- TO DO -
The result should be the listing below, restated exactly, with its pictures left out.

- MATERIALS PROVIDED -
..........

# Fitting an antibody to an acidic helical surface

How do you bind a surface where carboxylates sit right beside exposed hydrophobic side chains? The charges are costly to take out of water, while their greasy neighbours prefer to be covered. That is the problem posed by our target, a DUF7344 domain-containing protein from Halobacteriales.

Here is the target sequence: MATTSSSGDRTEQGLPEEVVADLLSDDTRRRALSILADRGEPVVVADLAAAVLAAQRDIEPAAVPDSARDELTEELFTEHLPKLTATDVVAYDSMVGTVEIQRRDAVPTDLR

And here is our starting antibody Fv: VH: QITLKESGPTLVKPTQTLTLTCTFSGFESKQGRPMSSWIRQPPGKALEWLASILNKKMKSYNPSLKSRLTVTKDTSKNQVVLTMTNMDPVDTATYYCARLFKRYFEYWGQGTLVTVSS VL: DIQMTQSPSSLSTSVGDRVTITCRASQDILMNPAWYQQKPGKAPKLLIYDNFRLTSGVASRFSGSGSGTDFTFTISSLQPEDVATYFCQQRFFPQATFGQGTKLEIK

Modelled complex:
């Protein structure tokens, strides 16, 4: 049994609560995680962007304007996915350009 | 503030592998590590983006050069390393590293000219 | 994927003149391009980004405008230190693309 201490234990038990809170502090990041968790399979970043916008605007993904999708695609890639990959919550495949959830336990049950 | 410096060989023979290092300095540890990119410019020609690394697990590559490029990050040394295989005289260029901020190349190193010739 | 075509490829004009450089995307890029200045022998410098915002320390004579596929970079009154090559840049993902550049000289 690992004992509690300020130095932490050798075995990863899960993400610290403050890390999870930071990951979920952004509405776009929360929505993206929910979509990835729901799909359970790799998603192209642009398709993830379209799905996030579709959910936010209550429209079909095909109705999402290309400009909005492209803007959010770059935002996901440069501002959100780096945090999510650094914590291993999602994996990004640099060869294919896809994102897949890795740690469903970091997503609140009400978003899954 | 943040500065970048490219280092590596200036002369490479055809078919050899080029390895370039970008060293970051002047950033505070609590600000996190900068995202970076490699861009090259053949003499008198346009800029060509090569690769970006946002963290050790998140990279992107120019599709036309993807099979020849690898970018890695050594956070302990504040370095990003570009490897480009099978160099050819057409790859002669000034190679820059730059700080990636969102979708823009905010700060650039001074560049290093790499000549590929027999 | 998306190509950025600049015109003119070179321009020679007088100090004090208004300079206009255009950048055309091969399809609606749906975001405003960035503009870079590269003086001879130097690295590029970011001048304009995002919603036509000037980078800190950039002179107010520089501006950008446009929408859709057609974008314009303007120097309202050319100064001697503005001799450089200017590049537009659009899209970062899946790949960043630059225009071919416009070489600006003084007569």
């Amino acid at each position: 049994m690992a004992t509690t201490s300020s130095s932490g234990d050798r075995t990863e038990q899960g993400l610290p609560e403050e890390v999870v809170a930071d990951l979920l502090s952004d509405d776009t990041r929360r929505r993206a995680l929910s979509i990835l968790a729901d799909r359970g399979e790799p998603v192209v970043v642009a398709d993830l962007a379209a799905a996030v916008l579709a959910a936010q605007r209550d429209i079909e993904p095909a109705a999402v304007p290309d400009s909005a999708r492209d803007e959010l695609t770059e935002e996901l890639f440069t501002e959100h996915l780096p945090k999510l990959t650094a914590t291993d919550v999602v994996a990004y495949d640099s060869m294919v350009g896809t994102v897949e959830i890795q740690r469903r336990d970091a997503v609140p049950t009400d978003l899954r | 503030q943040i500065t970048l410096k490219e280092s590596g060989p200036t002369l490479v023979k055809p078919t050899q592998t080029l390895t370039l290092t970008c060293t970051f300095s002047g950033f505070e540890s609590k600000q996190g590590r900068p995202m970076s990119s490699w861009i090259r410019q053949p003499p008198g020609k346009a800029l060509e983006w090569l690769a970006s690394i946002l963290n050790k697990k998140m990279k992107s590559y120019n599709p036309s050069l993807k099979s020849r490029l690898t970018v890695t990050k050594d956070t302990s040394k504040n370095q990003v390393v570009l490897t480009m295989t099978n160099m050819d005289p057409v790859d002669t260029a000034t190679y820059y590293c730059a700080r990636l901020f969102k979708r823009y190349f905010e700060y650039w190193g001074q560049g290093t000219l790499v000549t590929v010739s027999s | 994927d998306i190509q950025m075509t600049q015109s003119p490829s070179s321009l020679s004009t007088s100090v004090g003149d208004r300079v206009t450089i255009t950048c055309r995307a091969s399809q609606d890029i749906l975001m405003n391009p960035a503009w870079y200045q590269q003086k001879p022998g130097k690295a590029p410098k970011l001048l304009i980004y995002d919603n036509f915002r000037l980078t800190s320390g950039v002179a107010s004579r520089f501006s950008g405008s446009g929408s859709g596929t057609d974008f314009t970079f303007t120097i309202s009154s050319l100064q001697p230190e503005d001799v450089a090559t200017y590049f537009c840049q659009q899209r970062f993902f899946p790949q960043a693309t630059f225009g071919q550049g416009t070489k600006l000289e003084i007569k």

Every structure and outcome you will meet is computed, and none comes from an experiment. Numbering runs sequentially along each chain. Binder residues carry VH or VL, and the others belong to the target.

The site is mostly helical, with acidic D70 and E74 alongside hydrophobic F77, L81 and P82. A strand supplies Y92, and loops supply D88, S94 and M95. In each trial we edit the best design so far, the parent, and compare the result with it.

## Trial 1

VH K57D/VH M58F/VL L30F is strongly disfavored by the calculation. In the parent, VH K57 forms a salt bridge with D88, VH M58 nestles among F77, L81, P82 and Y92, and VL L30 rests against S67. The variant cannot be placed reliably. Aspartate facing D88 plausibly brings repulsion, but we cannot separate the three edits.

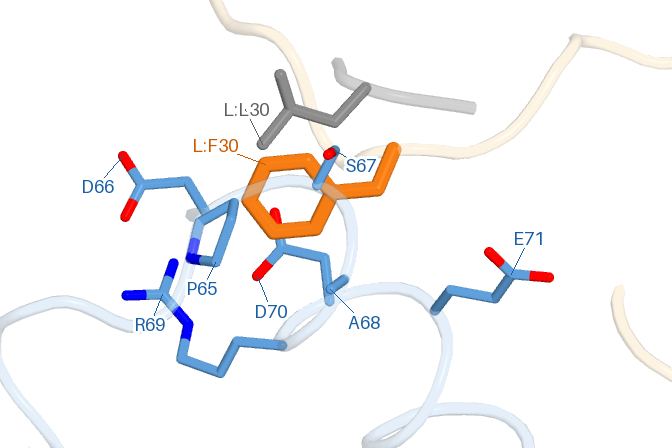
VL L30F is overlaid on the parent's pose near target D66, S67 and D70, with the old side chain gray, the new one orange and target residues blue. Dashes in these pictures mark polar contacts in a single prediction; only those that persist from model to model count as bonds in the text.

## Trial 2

..........

- EXERCISE ANSWER -
# Fitting an antibody to an acidic helical surface

How do you bind a surface where carboxylates sit right beside exposed hydrophobic side chains? The charges are costly to take out of water, while their greasy neighbours prefer to be covered. That is the problem posed by our target, a DUF7344 domain-containing protein from Halobacteriales.

Here is the target sequence: MATTSSSGDRTEQGLPEEVVADLLSDDTRRRALSILADRGEPVVVADLAAAVLAAQRDIEPAAVPDSARDELTEELFTEHLPKLTATDVVAYDSMVGTVEIQRRDAVPTDLR

And here is our starting antibody Fv: VH: QITLKESGPTLVKPTQTLTLTCTFSGFESKQGRPMSSWIRQPPGKALEWLASILNKKMKSYNPSLKSRLTVTKDTSKNQVVLTMTNMDPVDTATYYCARLFKRYFEYWGQGTLVTVSS VL: DIQMTQSPSSLSTSVGDRVTITCRASQDILMNPAWYQQKPGKAPKLLIYDNFRLTSGVASRFSGSGSGTDFTFTISSLQPEDVATYFCQQRFFPQATFGQGTKLEIK

Modelled complex:
């Protein structure tokens, strides 16, 4: 049994609560995680962007304007996915350009 | 503030592998590590983006050069390393590293000219 | 994927003149391009980004405008230190693309 201490234990038990809170502090990041968790399979970043916008605007993904999708695609890639990959919550495949959830336990049950 | 410096060989023979290092300095540890990119410019020609690394697990590559490029990050040394295989005289260029901020190349190193010739 | 075509490829004009450089995307890029200045022998410098915002320390004579596929970079009154090559840049993902550049000289 690992004992509690300020130095932490050798075995990863899960993400610290403050890390999870930071990951979920952004509405776009929360929505993206929910979509990835729901799909359970790799998603192209642009398709993830379209799905996030579709959910936010209550429209079909095909109705999402290309400009909005492209803007959010770059935002996901440069501002959100780096945090999510650094914590291993999602994996990004640099060869294919896809994102897949890795740690469903970091997503609140009400978003899954 | 943040500065970048490219280092590596200036002369490479055809078919050899080029390895370039970008060293970051002047950033505070609590600000996190900068995202970076490699861009090259053949003499008198346009800029060509090569690769970006946002963290050790998140990279992107120019599709036309993807099979020849690898970018890695050594956070302990504040370095990003570009490897480009099978160099050819057409790859002669000034190679820059730059700080990636969102979708823009905010700060650039001074560049290093790499000549590929027999 | 998306190509950025600049015109003119070179321009020679007088100090004090208004300079206009255009950048055309091969399809609606749906975001405003960035503009870079590269003086001879130097690295590029970011001048304009995002919603036509000037980078800190950039002179107010520089501006950008446009929408859709057609974008314009303007120097309202050319100064001697503005001799450089200017590049537009659009899209970062899946790949960043630059225009071919416009070489600006003084007569």
């Amino acid at each position: 049994m690992a004992t509690t201490s300020s130095s932490g234990d050798r075995t990863e038990q899960g993400l610290p609560e403050e890390v999870v809170a930071d990951l979920l502090s952004d509405d776009t990041r929360r929505r993206a995680l929910s979509i990835l968790a729901d799909r359970g399979e790799p998603v192209v970043v642009a398709d993830l962007a379209a799905a996030v916008l579709a959910a936010q605007r209550d429209i079909e993904p095909a109705a999402v304007p290309d400009s909005a999708r492209d803007e959010l695609t770059e935002e996901l890639f440069t501002e959100h996915l780096p945090k999510l990959t650094a914590t291993d919550v999602v994996a990004y495949d640099s060869m294919v350009g896809t994102v897949e959830i890795q740690r469903r336990d970091a997503v609140p049950t009400d978003l899954r | 503030q943040i500065t970048l410096k490219e280092s590596g060989p200036t002369l490479v023979k055809p078919t050899q592998t080029l390895t370039l290092t970008c060293t970051f300095s002047g950033f505070e540890s609590k600000q996190g590590r900068p995202m970076s990119s490699w861009i090259r410019q053949p003499p008198g020609k346009a800029l060509e983006w090569l690769a970006s690394i946002l963290n050790k697990k998140m990279k992107s590559y120019n599709p036309s050069l993807k099979s020849r490029l690898t970018v890695t990050k050594d956070t302990s040394k504040n370095q990003v390393v570009l490897t480009m295989t099978n160099m050819d005289p057409v790859d002669t260029a000034t190679y820059y590293c730059a700080r990636l901020f969102k979708r823009y190349f905010e700060y650039w190193g001074q560049g290093t000219l790499v000549t590929v010739s027999s | 994927d998306i190509q950025m075509t600049q015109s003119p490829s070179s321009l020679s004009t007088s100090v004090g003149d208004r300079v206009t450089i255009t950048c055309r995307a091969s399809q609606d890029i749906l975001m405003n391009p960035a503009w870079y200045q590269q003086k001879p022998g130097k690295a590029p410098k970011l001048l304009i980004y995002d919603n036509f915002r000037l980078t800190s320390g950039v002179a107010s004579r520089f501006s950008g405008s446009g929408s859709g596929t057609d974008f314009t970079f303007t120097i309202s009154s050319l100064q001697p230190e503005d001799v450089a090559t200017y590049f537009c840049q659009q899209r970062f993902f899946p790949q960043a693309t630059f225009g071919q550049g416009t070489k600006l000289e003084i007569k």

Every structure and outcome you will meet is computed, and none comes from an experiment. Numbering runs sequentially along each chain. Binder residues carry VH or VL, and the others belong to the target.

The site is mostly helical, with acidic D70 and E74 alongside hydrophobic F77, L81 and P82. A strand supplies Y92, and loops supply D88, S94 and M95. In each trial we edit the best design so far, the parent, and compare the result with it.

## Trial 1

VH K57D/VH M58F/VL L30F is strongly disfavored by the calculation. In the parent, VH K57 forms a salt bridge with D88, VH M58 nestles among F77, L81, P82 and Y92, and VL L30 rests against S67. The variant cannot be placed reliably. Aspartate facing D88 plausibly brings repulsion, but we cannot separate the three edits.

VL L30F is overlaid on the parent's pose near target D66, S67 and D70, with the old side chain gray, the new one orange and target residues blue. Dashes in these pictures mark polar contacts in a single prediction; only those that persist from model to model count as bonds in the text.

## Trial 2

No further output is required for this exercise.